[Start of section]
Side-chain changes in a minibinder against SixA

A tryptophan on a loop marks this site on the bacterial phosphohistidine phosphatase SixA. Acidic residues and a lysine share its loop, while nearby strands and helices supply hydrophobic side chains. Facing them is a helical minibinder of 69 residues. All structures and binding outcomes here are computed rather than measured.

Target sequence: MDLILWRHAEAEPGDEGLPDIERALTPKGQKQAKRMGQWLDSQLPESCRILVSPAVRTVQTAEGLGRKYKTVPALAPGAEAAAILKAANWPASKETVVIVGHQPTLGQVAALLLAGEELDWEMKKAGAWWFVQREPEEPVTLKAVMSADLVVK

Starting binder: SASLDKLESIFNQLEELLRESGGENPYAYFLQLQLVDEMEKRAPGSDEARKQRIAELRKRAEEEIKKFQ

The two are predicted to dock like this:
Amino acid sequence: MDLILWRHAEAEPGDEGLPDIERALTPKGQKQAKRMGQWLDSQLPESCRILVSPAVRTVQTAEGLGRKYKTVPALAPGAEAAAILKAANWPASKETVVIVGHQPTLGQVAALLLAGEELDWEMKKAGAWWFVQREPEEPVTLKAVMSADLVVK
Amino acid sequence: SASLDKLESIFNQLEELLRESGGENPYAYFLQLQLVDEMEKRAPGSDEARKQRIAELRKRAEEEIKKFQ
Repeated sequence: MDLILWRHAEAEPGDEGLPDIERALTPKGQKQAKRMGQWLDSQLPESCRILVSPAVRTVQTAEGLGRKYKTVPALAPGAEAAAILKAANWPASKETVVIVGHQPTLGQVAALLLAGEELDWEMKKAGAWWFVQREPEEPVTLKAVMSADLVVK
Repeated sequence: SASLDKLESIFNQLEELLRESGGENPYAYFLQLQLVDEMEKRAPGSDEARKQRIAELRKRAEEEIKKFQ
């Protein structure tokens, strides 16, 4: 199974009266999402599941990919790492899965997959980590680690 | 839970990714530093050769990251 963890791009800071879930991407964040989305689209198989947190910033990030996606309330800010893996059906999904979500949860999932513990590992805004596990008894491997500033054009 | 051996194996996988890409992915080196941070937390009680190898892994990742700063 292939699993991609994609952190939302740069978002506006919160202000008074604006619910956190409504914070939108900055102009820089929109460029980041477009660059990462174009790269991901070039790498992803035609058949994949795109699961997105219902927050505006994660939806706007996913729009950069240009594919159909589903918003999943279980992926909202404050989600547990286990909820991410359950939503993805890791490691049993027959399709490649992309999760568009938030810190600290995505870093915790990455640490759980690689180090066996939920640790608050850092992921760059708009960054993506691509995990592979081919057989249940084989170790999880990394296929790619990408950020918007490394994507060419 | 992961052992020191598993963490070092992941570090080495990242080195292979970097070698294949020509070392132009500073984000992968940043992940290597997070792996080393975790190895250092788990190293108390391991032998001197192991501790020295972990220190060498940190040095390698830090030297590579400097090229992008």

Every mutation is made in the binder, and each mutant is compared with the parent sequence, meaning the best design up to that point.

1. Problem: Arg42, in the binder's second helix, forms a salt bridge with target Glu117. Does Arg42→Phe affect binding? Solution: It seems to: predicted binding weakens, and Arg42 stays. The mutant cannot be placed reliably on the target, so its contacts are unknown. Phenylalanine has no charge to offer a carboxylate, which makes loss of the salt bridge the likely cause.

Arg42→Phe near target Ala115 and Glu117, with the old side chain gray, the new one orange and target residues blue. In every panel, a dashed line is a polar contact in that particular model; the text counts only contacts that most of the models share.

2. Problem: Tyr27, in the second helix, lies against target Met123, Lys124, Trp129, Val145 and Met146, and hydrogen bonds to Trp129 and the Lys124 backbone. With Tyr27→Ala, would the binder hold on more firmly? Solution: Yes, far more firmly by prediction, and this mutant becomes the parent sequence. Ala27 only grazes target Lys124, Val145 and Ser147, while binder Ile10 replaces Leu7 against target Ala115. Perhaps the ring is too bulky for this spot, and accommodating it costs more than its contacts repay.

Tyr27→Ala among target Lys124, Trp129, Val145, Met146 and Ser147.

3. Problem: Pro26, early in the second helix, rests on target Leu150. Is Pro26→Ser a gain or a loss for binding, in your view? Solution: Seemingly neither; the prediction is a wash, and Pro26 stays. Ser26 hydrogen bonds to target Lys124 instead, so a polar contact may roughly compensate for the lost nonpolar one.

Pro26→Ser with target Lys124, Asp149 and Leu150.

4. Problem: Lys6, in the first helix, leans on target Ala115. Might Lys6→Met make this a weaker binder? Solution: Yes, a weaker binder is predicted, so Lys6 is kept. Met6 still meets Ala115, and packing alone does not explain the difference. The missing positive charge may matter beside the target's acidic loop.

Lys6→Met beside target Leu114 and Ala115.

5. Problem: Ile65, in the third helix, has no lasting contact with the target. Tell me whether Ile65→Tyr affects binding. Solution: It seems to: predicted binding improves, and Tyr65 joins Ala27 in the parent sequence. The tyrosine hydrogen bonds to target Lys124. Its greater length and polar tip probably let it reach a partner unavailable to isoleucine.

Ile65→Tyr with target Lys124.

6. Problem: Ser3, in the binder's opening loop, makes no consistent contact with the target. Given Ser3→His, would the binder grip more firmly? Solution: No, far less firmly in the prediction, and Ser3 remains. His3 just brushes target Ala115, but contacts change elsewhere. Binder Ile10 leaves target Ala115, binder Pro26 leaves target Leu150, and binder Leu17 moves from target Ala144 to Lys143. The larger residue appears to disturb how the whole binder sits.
[End of section]
WORK TASK: Reproduce all data above, unchanged.

SOLUTION TO THE EXERCISE:
Side-chain changes in a minibinder against SixA

A tryptophan on a loop marks this site on the bacterial phosphohistidine phosphatase SixA. Acidic residues and a lysine share its loop, while nearby strands and helices supply hydrophobic side chains. Facing them is a helical minibinder of 69 residues. All structures and binding outcomes here are computed rather than measured.

Target sequence: MDLILWRHAEAEPGDEGLPDIERALTPKGQKQAKRMGQWLDSQLPESCRILVSPAVRTVQTAEGLGRKYKTVPALAPGAEAAAILKAANWPASKETVVIVGHQPTLGQVAALLLAGEELDWEMKKAGAWWFVQREPEEPVTLKAVMSADLVVK

Starting binder: SASLDKLESIFNQLEELLRESGGENPYAYFLQLQLVDEMEKRAPGSDEARKQRIAELRKRAEEEIKKFQ

The two are predicted to dock like this:
Amino acid sequence: MDLILWRHAEAEPGDEGLPDIERALTPKGQKQAKRMGQWLDSQLPESCRILVSPAVRTVQTAEGLGRKYKTVPALAPGAEAAAILKAANWPASKETVVIVGHQPTLGQVAALLLAGEELDWEMKKAGAWWFVQREPEEPVTLKAVMSADLVVK
Amino acid sequence: SASLDKLESIFNQLEELLRESGGENPYAYFLQLQLVDEMEKRAPGSDEARKQRIAELRKRAEEEIKKFQ
Repeated sequence: MDLILWRHAEAEPGDEGLPDIERALTPKGQKQAKRMGQWLDSQLPESCRILVSPAVRTVQTAEGLGRKYKTVPALAPGAEAAAILKAANWPASKETVVIVGHQPTLGQVAALLLAGEELDWEMKKAGAWWFVQREPEEPVTLKAVMSADLVVK
Repeated sequence: SASLDKLESIFNQLEELLRESGGENPYAYFLQLQLVDEMEKRAPGSDEARKQRIAELRKRAEEEIKKFQ
């Protein structure tokens, strides 16, 4: 199974009266999402599941990919790492899965997959980590680690 | 839970990714530093050769990251 963890791009800071879930991407964040989305689209198989947190910033990030996606309330800010893996059906999904979500949860999932513990590992805004596990008894491997500033054009 | 051996194996996988890409992915080196941070937390009680190898892994990742700063 292939699993991609994609952190939302740069978002506006919160202000008074604006619910956190409504914070939108900055102009820089929109460029980041477009660059990462174009790269991901070039790498992803035609058949994949795109699961997105219902927050505006994660939806706007996913729009950069240009594919159909589903918003999943279980992926909202404050989600547990286990909820991410359950939503993805890791490691049993027959399709490649992309999760568009938030810190600290995505870093915790990455640490759980690689180090066996939920640790608050850092992921760059708009960054993506691509995990592979081919057989249940084989170790999880990394296929790619990408950020918007490394994507060419 | 992961052992020191598993963490070092992941570090080495990242080195292979970097070698294949020509070392132009500073984000992968940043992940290597997070792996080393975790190895250092788990190293108390391991032998001197192991501790020295972990220190060498940190040095390698830090030297590579400097090229992008």

Every mutation is made in the binder, and each mutant is compared with the parent sequence, meaning the best design up to that point.

1. Problem: Arg42, in the binder's second helix, forms a salt bridge with target Glu117. Does Arg42→Phe affect binding? Solution: It seems to: predicted binding weakens, and Arg42 stays. The mutant cannot be placed reliably on the target, so its contacts are unknown. Phenylalanine has no charge to offer a carboxylate, which makes loss of the salt bridge the likely cause.

Arg42→Phe near target Ala115 and Glu117, with the old side chain gray, the new one orange and target residues blue. In every panel, a dashed line is a polar contact in that particular model; the text counts only contacts that most of the models share.

2. Problem: Tyr27, in the second helix, lies against target Met123, Lys124, Trp129, Val145 and Met146, and hydrogen bonds to Trp129 and the Lys124 backbone. With Tyr27→Ala, would the binder hold on more firmly? Solution: Yes, far more firmly by prediction, and this mutant becomes the parent sequence. Ala27 only grazes target Lys124, Val145 and Ser147, while binder Ile10 replaces Leu7 against target Ala115. Perhaps the ring is too bulky for this spot, and accommodating it costs more than its contacts repay.

Tyr27→Ala among target Lys124, Trp129, Val145, Met146 and Ser147.

3. Problem: Pro26, early in the second helix, rests on target Leu150. Is Pro26→Ser a gain or a loss for binding, in your view? Solution: Seemingly neither; the prediction is a wash, and Pro26 stays. Ser26 hydrogen bonds to target Lys124 instead, so a polar contact may roughly compensate for the lost nonpolar one.

Pro26→Ser with target Lys124, Asp149 and Leu150.

4. Problem: Lys6, in the first helix, leans on target Ala115. Might Lys6→Met make this a weaker binder? Solution: Yes, a weaker binder is predicted, so Lys6 is kept. Met6 still meets Ala115, and packing alone does not explain the difference. The missing positive charge may matter beside the target's acidic loop.

Lys6→Met beside target Leu114 and Ala115.

5. Problem: Ile65, in the third helix, has no lasting contact with the target. Tell me whether Ile65→Tyr affects binding. Solution: It seems to: predicted binding improves, and Tyr65 joins Ala27 in the parent sequence. The tyrosine hydrogen bonds to target Lys124. Its greater length and polar tip probably let it reach a partner unavailable to isoleucine.

Ile65→Tyr with target Lys124.

6. Problem: Ser3, in the binder's opening loop, makes no consistent contact with the target. Given Ser3→His, would the binder grip more firmly? Solution: No, far less firmly in the prediction, and Ser3 remains. His3 just brushes target Ala115, but contacts change elsewhere. Binder Ile10 leaves target Ala115, binder Pro26 leaves target Leu150, and binder Leu17 moves from target Ala144 to Lys143. The larger residue appears to disturb how the whole binder sits.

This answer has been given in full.